When a wire loop is rotated in a magnetic field, the direction of the induced emf changes once in each
$(A)$ Changes every $\dfrac{1}{4}$ revolution’
$(B)$Does not change
$(C)$Change every $\dfrac{1}{2}$ revolution
$(D)$Changes every $1$ revolution.

Answer 1

Hint: The magnetic flux is described as several magnetic field lines passing through the closed surface. It helps to measure the magnetic field. Weber is the SI unit of the magnetic flux.
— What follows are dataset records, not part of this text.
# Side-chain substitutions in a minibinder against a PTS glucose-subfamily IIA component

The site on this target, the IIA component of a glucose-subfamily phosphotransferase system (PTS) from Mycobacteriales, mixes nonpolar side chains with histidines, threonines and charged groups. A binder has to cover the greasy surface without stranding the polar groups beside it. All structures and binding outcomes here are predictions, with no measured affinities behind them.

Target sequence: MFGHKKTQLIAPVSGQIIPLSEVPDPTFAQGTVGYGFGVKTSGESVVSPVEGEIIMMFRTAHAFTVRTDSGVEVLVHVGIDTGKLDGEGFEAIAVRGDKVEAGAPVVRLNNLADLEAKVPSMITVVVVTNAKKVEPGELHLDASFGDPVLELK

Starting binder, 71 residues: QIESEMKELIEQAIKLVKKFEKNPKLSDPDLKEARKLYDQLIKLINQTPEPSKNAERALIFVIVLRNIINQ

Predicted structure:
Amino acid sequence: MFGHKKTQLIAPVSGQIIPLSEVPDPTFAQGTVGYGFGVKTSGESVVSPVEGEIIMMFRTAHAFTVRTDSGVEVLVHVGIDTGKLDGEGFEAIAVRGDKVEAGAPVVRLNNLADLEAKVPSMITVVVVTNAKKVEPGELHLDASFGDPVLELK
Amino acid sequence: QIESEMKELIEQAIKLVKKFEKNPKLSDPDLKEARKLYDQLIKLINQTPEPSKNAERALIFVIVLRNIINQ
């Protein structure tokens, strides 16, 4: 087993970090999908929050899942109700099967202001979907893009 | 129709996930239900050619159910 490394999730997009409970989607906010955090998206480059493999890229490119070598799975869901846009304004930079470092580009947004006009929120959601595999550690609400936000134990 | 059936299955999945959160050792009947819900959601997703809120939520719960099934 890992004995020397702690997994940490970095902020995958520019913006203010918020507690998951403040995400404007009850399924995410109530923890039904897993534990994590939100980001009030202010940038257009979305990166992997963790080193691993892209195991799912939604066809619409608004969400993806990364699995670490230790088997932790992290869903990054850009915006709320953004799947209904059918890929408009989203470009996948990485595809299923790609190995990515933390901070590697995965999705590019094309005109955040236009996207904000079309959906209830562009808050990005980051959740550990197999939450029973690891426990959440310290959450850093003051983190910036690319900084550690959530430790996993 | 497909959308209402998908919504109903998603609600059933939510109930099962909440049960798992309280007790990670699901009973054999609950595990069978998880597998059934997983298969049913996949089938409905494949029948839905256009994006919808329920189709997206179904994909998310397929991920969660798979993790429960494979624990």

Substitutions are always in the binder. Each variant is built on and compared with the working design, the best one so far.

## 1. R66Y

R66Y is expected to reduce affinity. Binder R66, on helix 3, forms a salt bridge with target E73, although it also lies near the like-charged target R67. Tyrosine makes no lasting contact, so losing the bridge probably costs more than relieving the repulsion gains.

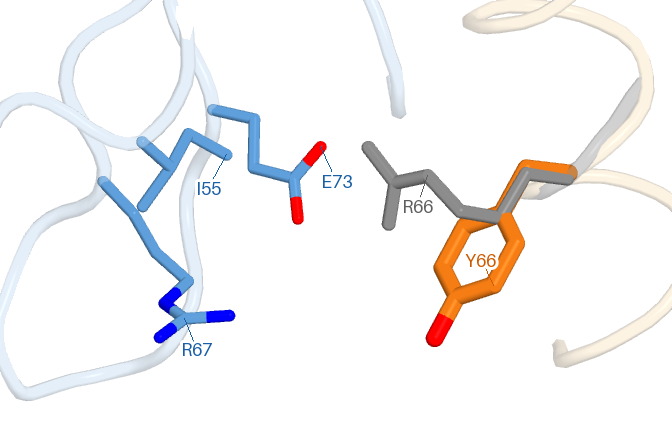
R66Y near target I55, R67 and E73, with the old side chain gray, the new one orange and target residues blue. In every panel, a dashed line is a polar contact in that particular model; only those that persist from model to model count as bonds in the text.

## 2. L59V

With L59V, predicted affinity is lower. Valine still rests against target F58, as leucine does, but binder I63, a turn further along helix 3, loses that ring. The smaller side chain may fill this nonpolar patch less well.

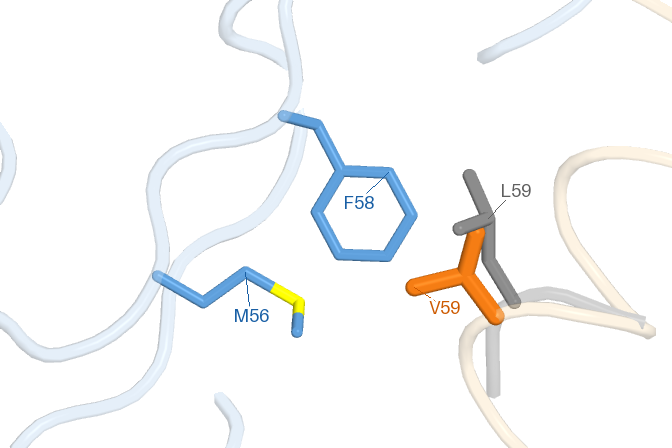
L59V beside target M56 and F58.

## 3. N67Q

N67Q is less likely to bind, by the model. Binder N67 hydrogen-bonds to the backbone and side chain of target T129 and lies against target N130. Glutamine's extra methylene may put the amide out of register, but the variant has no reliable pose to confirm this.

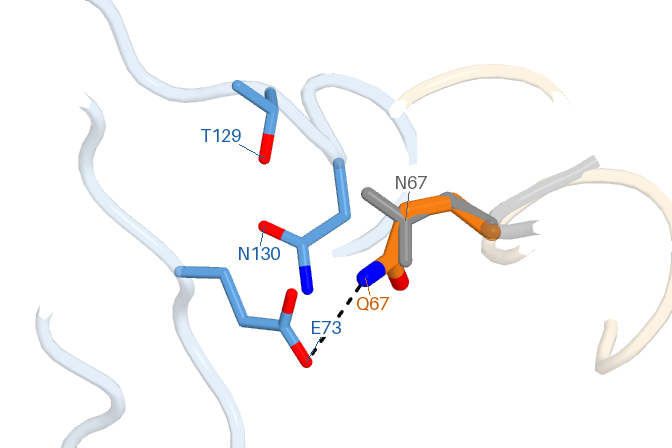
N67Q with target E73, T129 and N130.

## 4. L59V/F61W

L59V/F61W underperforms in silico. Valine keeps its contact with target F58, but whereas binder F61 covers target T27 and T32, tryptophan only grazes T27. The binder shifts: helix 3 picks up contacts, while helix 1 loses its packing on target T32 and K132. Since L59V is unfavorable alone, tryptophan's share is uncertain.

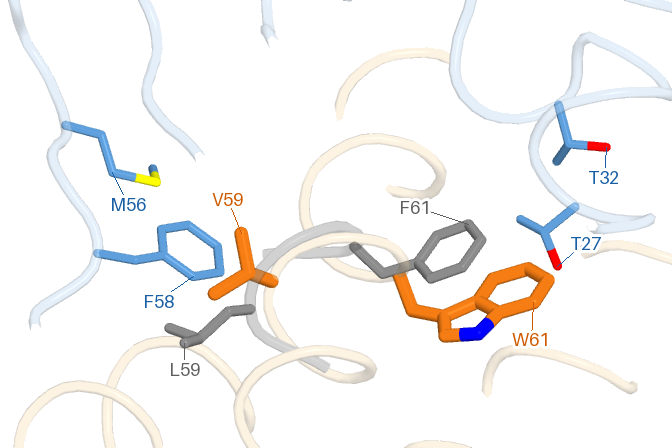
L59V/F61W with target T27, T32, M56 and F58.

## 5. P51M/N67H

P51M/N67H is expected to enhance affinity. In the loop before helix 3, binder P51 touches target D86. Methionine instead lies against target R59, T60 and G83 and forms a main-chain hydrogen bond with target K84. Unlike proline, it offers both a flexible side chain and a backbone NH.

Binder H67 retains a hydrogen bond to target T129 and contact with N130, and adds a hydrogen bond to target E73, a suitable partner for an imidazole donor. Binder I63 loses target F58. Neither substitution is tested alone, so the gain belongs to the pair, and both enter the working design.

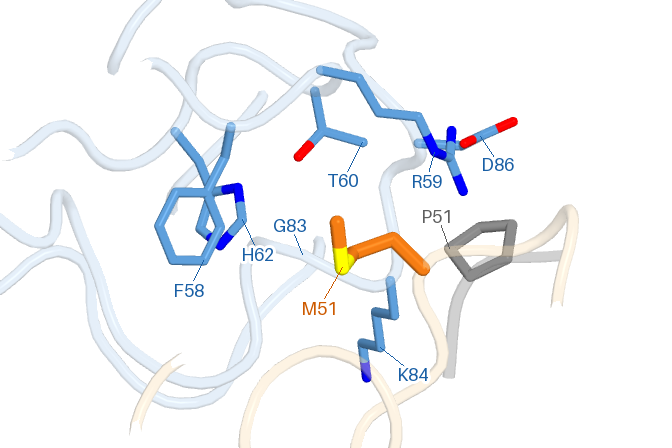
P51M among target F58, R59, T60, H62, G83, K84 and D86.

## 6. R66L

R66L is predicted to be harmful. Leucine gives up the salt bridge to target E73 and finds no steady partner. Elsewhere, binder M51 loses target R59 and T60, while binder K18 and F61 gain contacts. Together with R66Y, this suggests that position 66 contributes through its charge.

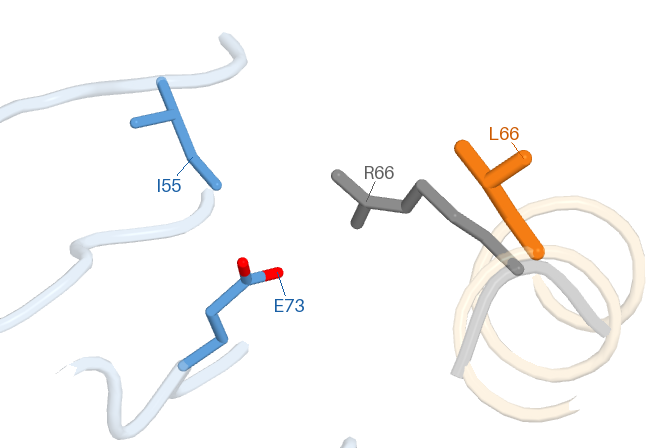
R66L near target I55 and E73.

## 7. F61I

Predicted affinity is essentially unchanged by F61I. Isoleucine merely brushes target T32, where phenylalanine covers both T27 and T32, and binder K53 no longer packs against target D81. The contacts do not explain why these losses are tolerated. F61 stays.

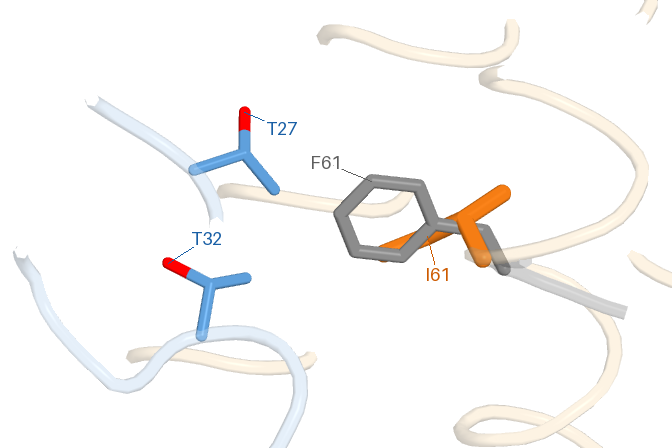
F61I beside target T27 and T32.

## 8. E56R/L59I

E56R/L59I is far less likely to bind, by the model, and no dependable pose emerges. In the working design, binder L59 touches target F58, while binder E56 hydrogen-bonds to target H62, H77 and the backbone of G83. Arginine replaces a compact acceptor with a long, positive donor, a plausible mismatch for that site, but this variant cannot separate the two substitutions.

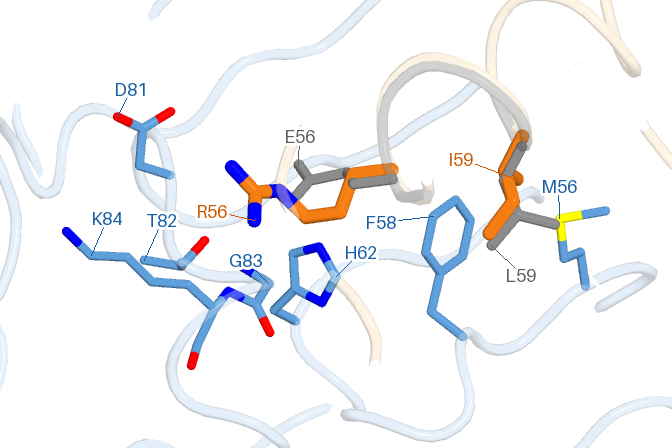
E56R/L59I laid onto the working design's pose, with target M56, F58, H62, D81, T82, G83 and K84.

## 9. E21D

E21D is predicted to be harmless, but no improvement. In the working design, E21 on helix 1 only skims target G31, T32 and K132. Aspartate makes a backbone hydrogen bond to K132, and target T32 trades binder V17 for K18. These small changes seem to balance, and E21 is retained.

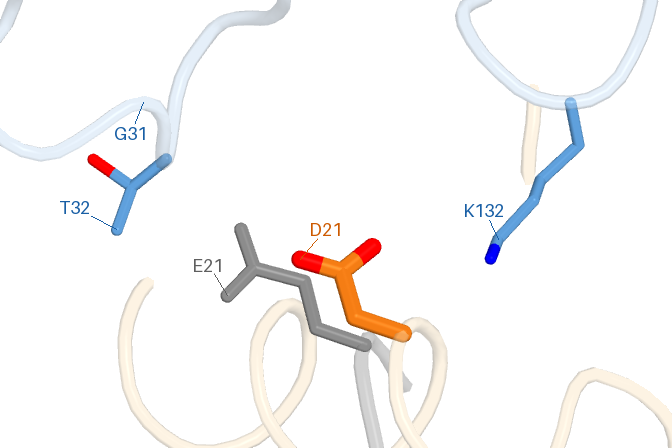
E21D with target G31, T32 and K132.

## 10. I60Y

To find the solution we have to use the different angles for finding the revolution.

Formula Used:
The formula used to solve the above problem as follows,
The flux of the magnetic field through the loop is as follows,
\[\phi = B.Acos\omega t\]

Complete step by step solution:
We know that the flux of the magnetic field through the loop is given by,
\[\phi = B.Acos\omega t\]
We know E.M.F is given by,
\[EMF = \dfrac{{ - d\phi }}{{dt}}\]
Now substitute the values in the above equation we get,\[EMF = \dfrac{{ - d(B.A\cos \omega t)}}{{dt}}\]
Now differentiate the above equation, then it becomes as follows
\[EMF = B.A\sin \omega t\]
To find the revolution we have to find the e.m.f for different angles,
The given angles are, \[\omega t = 0to\pi \]
\[\sin \omega t = + ve\]
For the given angles, \[\omega t = \pi to2\pi \]
\[\sin \omega t = - ve\]
The direction of the emf changes after changing the \[\pi \] angle, hence this \[\pi \] angle represents the half revolution.
Finally, the direction of the emf changes after the half revolution
Here the option $(C)$ is the correct answer.

Note:
The magnetic field at each part of the rotating loop is determined by the rule of thumb on the right side. Usually, the magnetic field lines are parallel at the revolving circle in the middle. The magnetic field is a vector field that defines the magnetic effect in magnetic materials.